– Не убивайтесь вы так, золотце мое, – Гертруда присела поближе и обняла подругу за плечи. – Подумайте, ведь есть еще крошка Патрик.
– О, милый малыш! – глаза старухи наполнились слезами. – Как-то он один, спит, малютка, сиротинушка. Но я слишком стара, Герти, и не дожить мне до его свадьбы, никогда не увидеть его взрослым джентльменом.
– Господь даст, и увидите, – как могла успокаивала ее компаньонка, – все в руках творца. Но во всяком случае вы достаточно бодры и полны сил, чтобы заложить в маленького Блэквилла те семена чести и порядка, что не дадут ему сгинуть бесславно. Кто, как не вы, наставит его на путь истинный?
– Верная, славная моя Герти, – растрогалась старуха, горячо сжимая ладонь подруги, – ты права, ты опять права! Ну да уже поздно. Ляжем спать, а завтра продолжим наши хлопоты.
* * *
Дважды бывала Бекки на празднествах, потому и не боялась заблудиться. Сильно изрезанная каналами почва кое-где ветхими мостками обозначала дорогу, миновав сеть проток, Бекки добралась до леса. К храму вела узкая дорога, по обеим сторонам которой торчали воткнутые в землю колья, на которых насажены были трупы животных: камышовые коты, еноты, вертишейки, черные и белые курицы.
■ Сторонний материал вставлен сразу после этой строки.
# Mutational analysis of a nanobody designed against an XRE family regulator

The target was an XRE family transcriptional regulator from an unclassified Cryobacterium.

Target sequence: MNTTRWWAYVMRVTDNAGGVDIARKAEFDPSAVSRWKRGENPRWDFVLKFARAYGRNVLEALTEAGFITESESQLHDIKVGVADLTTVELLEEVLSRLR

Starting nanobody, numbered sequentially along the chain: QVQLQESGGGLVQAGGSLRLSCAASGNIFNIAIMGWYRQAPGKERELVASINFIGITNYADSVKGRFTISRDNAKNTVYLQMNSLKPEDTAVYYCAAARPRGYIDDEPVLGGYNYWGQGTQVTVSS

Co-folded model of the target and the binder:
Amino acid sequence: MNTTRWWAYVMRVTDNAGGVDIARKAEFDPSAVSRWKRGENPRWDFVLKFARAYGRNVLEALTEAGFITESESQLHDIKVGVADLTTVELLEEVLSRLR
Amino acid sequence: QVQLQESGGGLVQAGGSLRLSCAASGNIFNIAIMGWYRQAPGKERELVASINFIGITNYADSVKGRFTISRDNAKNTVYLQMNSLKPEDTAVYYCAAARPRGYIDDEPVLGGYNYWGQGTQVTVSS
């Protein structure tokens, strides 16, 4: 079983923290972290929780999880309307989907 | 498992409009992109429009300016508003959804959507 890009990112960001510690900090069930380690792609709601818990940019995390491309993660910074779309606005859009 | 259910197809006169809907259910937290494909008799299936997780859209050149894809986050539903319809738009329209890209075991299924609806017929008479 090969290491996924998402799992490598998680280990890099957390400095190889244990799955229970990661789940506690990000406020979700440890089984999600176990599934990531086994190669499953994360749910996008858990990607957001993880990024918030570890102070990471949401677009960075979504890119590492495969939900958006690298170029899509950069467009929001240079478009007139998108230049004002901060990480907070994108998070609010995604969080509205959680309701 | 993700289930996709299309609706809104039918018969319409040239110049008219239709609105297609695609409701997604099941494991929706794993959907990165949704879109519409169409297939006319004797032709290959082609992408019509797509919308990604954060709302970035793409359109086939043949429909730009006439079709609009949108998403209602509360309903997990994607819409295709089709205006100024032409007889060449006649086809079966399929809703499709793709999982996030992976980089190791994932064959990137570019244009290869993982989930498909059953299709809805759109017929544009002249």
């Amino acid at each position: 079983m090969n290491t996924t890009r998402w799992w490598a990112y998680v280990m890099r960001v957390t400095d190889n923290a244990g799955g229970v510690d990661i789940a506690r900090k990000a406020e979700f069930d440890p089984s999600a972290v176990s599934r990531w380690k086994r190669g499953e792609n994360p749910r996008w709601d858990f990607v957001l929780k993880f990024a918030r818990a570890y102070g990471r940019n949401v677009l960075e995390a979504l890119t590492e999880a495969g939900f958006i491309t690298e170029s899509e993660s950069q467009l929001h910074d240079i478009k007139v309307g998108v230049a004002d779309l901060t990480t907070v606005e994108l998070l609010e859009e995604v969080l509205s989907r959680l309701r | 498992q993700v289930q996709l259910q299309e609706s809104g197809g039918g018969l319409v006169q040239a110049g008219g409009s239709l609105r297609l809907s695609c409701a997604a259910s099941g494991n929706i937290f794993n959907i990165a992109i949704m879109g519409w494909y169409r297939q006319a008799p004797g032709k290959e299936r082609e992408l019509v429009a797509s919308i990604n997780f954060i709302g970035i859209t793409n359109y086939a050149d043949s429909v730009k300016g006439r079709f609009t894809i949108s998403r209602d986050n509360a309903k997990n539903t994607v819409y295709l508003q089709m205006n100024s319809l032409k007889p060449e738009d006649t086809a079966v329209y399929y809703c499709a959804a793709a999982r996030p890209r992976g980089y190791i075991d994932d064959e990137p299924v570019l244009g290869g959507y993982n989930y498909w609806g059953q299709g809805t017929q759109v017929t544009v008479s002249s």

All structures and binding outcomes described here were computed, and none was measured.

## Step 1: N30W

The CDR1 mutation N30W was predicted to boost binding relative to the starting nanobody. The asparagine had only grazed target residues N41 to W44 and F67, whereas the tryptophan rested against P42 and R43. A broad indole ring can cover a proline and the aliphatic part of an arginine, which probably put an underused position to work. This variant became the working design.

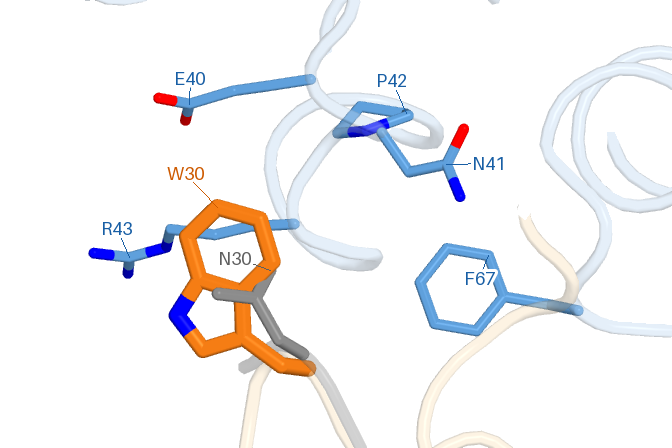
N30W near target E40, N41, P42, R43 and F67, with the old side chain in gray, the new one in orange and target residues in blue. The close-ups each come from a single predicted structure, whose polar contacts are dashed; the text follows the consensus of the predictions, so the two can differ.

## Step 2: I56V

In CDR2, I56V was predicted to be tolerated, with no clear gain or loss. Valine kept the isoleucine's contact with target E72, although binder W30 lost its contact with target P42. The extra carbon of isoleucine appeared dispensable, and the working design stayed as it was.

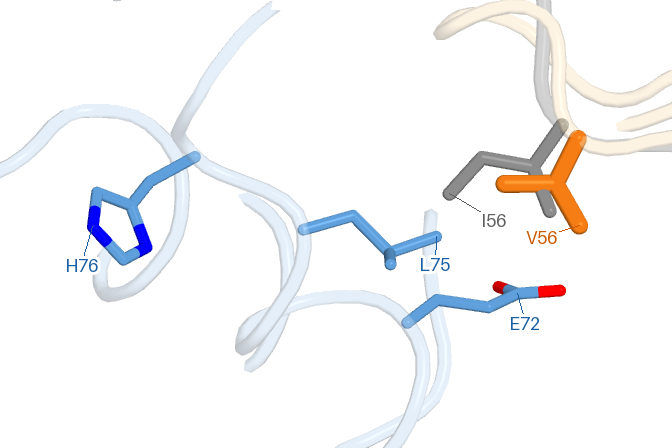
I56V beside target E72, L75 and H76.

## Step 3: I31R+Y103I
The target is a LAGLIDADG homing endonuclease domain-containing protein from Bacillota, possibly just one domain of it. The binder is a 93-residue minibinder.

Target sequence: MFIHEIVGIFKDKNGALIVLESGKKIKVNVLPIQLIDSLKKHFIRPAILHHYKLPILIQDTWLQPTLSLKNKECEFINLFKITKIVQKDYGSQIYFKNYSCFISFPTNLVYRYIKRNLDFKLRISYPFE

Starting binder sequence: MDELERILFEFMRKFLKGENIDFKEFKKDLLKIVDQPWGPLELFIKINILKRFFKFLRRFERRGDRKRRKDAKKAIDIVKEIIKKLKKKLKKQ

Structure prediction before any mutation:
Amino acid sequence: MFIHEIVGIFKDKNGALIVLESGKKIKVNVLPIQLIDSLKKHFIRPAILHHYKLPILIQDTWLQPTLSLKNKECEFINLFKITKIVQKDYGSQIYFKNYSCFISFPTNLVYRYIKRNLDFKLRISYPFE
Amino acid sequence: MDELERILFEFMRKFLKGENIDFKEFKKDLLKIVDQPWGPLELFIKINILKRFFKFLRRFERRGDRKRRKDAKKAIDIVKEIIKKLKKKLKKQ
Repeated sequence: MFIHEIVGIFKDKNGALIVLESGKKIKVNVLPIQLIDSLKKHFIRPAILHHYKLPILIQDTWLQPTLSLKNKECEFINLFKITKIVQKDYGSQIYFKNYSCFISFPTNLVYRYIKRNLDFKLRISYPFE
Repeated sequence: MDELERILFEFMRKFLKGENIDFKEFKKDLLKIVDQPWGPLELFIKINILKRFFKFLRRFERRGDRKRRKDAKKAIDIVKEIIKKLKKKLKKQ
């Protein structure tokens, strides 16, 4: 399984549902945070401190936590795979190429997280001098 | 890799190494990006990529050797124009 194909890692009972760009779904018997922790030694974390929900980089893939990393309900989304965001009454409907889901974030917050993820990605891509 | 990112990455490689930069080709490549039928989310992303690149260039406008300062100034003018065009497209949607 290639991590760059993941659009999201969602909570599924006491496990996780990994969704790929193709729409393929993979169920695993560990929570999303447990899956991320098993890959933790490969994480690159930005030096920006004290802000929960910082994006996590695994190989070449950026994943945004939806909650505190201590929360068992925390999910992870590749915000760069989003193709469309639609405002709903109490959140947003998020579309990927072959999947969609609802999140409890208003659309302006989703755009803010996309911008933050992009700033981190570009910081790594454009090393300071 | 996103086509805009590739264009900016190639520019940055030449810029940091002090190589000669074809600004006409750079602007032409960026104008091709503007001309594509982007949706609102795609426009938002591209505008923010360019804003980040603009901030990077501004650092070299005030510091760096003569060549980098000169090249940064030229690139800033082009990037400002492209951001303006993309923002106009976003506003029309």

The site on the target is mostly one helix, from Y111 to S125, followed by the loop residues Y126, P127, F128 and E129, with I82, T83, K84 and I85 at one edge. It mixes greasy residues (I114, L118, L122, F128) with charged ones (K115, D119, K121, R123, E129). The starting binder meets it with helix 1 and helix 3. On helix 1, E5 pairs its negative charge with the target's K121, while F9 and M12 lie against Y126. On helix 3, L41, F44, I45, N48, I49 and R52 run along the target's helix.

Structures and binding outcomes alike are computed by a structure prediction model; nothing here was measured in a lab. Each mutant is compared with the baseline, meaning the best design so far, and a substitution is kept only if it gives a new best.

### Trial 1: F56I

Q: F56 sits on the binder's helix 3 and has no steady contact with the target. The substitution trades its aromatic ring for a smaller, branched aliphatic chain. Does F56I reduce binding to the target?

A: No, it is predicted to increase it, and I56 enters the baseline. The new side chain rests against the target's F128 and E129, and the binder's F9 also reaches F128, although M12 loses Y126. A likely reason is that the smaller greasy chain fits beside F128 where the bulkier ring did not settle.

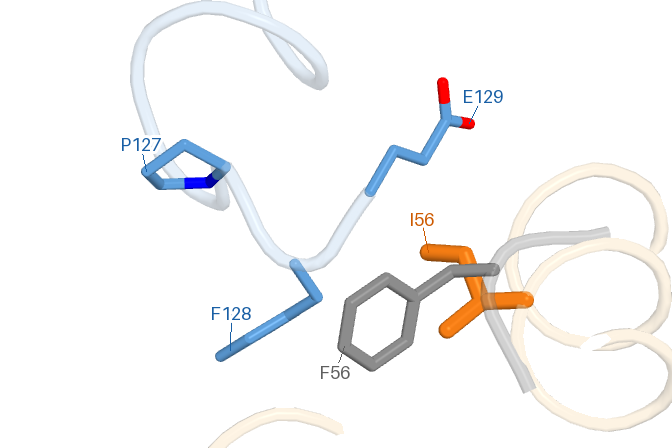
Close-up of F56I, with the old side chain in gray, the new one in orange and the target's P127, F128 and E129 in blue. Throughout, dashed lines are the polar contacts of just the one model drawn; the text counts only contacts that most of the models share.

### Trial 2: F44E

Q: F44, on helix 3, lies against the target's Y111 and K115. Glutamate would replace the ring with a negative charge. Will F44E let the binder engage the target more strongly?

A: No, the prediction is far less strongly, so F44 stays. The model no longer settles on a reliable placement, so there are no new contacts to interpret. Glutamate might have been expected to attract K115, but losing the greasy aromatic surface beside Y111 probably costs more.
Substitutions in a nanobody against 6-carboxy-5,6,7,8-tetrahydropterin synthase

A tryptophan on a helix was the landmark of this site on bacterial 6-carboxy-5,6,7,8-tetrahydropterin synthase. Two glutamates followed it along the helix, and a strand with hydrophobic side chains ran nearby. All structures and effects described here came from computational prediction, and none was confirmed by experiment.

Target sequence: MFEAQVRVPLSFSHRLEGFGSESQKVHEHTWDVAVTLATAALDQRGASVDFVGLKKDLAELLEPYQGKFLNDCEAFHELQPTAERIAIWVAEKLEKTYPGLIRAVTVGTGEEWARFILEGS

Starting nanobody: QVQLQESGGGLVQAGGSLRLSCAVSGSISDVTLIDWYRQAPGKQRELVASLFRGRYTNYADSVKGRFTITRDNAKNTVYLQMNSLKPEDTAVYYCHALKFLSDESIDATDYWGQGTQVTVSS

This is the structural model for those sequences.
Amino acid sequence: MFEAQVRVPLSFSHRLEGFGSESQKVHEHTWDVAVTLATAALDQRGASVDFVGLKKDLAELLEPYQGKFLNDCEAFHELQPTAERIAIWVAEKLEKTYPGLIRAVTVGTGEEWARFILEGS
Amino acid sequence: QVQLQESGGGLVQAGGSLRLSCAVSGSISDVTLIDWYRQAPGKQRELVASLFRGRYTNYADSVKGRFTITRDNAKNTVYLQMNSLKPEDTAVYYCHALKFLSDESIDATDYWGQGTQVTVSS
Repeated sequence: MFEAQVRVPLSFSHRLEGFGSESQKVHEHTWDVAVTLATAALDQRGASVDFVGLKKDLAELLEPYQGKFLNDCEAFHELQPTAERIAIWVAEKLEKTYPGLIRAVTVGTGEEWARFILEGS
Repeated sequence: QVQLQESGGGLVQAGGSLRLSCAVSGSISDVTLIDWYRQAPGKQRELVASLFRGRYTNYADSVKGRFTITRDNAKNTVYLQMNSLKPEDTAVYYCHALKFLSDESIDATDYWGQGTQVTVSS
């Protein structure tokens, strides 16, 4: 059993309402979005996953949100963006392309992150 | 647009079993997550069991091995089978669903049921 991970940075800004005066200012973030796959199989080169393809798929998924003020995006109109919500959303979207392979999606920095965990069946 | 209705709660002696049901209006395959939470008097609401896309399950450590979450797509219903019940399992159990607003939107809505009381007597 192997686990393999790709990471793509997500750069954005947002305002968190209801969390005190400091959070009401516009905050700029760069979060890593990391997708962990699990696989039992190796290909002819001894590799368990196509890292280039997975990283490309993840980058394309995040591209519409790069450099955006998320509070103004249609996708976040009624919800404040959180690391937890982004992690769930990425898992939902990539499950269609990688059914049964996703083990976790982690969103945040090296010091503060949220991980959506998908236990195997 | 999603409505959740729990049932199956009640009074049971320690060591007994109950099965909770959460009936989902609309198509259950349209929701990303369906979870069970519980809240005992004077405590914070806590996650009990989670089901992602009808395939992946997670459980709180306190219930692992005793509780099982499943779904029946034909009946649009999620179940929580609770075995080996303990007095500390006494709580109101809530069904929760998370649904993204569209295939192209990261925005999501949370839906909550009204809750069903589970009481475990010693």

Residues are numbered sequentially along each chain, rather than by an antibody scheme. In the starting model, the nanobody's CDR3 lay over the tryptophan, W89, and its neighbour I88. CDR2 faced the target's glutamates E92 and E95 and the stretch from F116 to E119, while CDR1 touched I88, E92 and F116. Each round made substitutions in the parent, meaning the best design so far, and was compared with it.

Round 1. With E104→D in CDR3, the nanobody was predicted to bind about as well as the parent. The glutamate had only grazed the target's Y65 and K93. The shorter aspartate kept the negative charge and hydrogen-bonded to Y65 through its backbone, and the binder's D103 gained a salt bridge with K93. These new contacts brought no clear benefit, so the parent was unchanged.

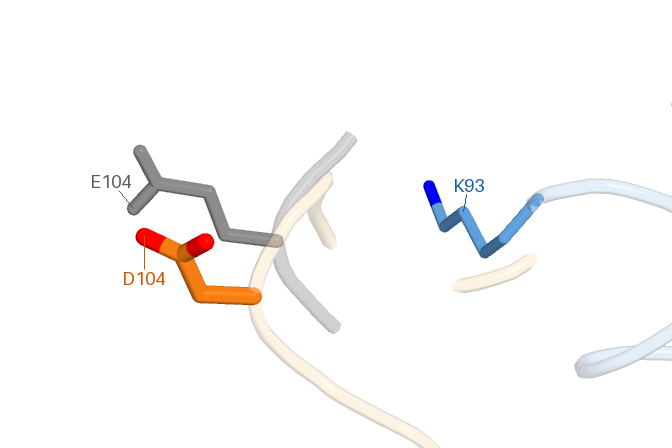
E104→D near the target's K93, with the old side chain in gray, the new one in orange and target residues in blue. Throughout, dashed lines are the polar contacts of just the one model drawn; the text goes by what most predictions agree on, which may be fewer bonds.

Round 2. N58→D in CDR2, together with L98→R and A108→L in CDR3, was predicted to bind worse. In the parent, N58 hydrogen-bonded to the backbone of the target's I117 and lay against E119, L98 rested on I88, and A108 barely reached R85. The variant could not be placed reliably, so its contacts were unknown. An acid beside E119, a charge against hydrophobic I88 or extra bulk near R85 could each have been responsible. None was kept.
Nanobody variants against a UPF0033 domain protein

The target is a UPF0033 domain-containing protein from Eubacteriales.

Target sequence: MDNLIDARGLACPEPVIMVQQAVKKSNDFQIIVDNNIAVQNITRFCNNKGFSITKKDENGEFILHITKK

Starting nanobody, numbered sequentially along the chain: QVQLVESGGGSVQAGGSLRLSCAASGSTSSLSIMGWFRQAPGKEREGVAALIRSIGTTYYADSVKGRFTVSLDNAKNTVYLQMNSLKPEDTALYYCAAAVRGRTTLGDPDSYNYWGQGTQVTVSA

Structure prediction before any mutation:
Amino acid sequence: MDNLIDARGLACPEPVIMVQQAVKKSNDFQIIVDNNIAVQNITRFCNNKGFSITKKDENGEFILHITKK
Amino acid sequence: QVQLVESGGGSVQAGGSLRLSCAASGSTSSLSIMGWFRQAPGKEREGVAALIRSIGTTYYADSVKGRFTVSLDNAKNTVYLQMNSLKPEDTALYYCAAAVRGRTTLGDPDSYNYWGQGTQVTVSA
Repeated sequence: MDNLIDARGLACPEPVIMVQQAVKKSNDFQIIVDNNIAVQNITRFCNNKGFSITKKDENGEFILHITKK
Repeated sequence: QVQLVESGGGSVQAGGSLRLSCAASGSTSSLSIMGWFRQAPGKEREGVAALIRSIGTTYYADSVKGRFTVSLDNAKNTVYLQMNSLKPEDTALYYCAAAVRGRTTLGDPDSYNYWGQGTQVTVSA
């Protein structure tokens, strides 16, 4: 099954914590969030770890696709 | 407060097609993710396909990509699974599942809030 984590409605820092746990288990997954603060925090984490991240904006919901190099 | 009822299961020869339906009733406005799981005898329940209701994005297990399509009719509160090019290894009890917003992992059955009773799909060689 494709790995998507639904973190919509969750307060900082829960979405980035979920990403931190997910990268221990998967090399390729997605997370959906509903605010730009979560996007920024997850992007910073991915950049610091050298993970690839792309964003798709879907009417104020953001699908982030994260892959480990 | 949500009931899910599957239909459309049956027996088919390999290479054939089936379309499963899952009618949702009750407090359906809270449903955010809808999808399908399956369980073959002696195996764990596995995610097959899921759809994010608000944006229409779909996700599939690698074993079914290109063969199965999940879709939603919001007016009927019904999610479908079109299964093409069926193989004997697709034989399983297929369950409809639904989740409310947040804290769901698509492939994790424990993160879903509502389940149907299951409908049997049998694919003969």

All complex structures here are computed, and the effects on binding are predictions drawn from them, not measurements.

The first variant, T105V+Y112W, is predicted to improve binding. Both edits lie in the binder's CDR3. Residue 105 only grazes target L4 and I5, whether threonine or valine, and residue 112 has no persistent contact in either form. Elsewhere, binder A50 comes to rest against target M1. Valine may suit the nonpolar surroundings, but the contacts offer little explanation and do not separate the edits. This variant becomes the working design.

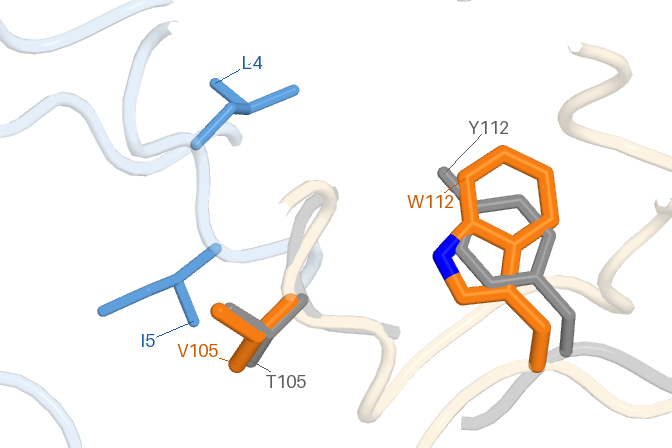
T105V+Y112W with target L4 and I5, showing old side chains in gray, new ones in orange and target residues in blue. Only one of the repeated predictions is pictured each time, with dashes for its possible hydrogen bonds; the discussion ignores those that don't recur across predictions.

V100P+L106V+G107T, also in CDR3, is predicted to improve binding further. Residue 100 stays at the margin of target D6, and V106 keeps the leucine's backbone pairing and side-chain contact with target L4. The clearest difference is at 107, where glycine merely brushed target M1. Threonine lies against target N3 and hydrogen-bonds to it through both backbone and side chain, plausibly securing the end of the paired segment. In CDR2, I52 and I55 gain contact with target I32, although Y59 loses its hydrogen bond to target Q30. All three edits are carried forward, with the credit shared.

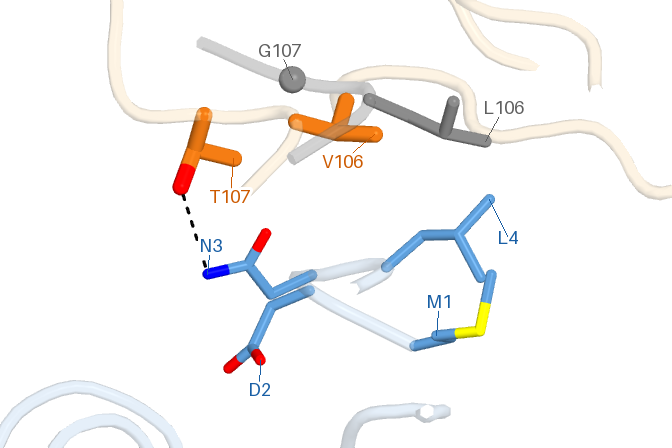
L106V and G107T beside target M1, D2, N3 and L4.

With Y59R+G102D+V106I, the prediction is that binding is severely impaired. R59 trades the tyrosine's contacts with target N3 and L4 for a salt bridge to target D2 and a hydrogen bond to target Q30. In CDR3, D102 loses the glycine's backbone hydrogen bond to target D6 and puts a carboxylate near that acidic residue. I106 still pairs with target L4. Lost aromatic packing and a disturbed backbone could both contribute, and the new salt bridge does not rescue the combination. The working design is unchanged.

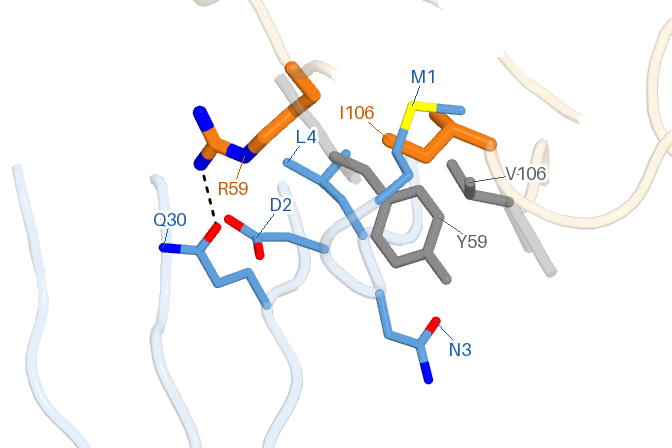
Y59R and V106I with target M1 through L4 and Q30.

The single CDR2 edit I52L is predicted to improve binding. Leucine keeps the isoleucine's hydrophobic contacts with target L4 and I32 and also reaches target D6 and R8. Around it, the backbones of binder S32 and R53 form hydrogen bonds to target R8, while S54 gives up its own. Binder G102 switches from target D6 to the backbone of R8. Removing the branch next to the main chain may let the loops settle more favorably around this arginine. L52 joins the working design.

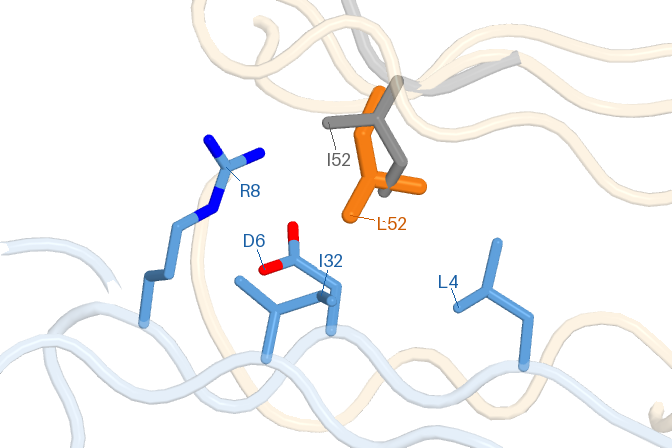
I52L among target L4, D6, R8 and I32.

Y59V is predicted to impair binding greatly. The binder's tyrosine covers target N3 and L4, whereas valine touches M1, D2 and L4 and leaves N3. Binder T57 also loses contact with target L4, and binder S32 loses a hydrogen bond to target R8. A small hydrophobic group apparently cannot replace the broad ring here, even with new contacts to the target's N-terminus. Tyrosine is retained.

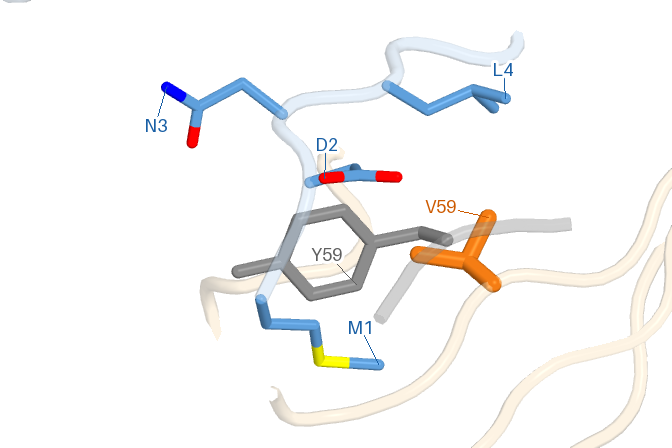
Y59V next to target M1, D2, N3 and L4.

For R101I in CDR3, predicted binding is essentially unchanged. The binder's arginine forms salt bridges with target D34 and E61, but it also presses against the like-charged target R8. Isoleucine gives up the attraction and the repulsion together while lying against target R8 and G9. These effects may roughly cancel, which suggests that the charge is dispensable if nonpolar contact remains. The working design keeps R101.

Некоторые из них были еще живы – судорожно разевали рот, подергивались, а черная кровь густо стекала вниз по свежеструганному дереву, как смола. Между кольями на земле лежали индюшачьи яйца, извилистые корни и странной формы камни. Храм представлял собою огромную соломенную хижину с дырой в потолке, чтобы дым уходил в небо. Хижина-гонфу располагалась посредине лужайки, выровненной и утрамбованной как площадка для танцев.
Девочка подбиралась к храму осторожно, помня о том, что она нежеланная гостья; на четвереньках подползла к одной из стен хижины и замерла, жадно рассматривая сквозь щель все, что происходило внутри. Бекки почти не опоздала: младший из церемониальных барабанов, Гун, только что начал свою песню.
Хижина освещалась изнутри смоляными факелами, красные отблески на черных блестящих телах создавали определенное настроение, преображая привычные глазу предметы, делали их таинственными, необычными. На возвышении стояла корзина. Рядом, чуть поодаль, горели два костра. Над одним, пламя в котором почти погасло, висел здоровенный котел. Казалось невероятным, чтобы его мог поднять человек: котел был словно похищен из дворца сказочного великана. Другой костер, сложенный очень симметрично, тщательно, гордо тянул ввысь оранжевые пальцы.
Позади котла, около барабанов, сидели, скорчившись, барабанщики: звонкой дробью сыпал крошка Гун, Гунтор и Гунторгри пока безмолствовали. Колоссальный барабан Ассаунтор, похожий на бочку, обнимал огромного роста атлет. Ассаунтор разговаривал только в самые торжественные минуты; ходили слухи, что он обтянут человеческой кожей.
Толпа была огромной – больше ста человек – возбужденные, одетые в свои лучшие одежды: женщины – в ярких хлопчатобумажных платьях, мужчины – в голубых рубахах и штанах. Некоторые надели красные башмаки, другие стояли босиком. Они терпеливо ожидали начала действа. Служащие гонфу – авалу – оттеснили толпу к стенам и освободили небольшое пространство посредине храма. Они бросили на землю хворост и зажгли кос– тер, а затем ввели в круг четырех адептов – двух женщин и двух мужчин; барабан Гун смолк.
Папалои (конечно, Соломон) выступил из толпы. Его отличала от прочих присутствующих голубая лента, повязанная вокруг головы. Он торжественно рассыпал в пламя поданные его помощниками пучки травы и волос и воззвал к небесным близнецам – Сауго и Бадо – молнии и ветру – с просьбой раздуть священный костер посильнее. Затем он приказал адептам прыгать в огонь, и те подчинились – прыгая взад и вперед сквозь пламя, они выдержали ритуал посвящения до конца. После этого папалои повел их к дымящемуся котлу, из которого адепты должны были голыми руками достать куски вареного мяса и раздать присутствующим на больших листьях. Все это совершалось под музыку Гуна и Гунтора, в то время как папалои обращался с воззванием к божественному индюку Опэтэ, моля благословить трапезу. Ошпаренные руки то и дело погружались в кипящий бульон, что продолжалось бесконечно долго, пока наконец последний из гостей не получил своей порции мяса. И только когда котел опустел, тощий старик принял адептов в общину в качестве равноправных членов во имя великого мирового духа Аташоллоса и передал их родственникам, держащим наготове мазь для обожженных рук.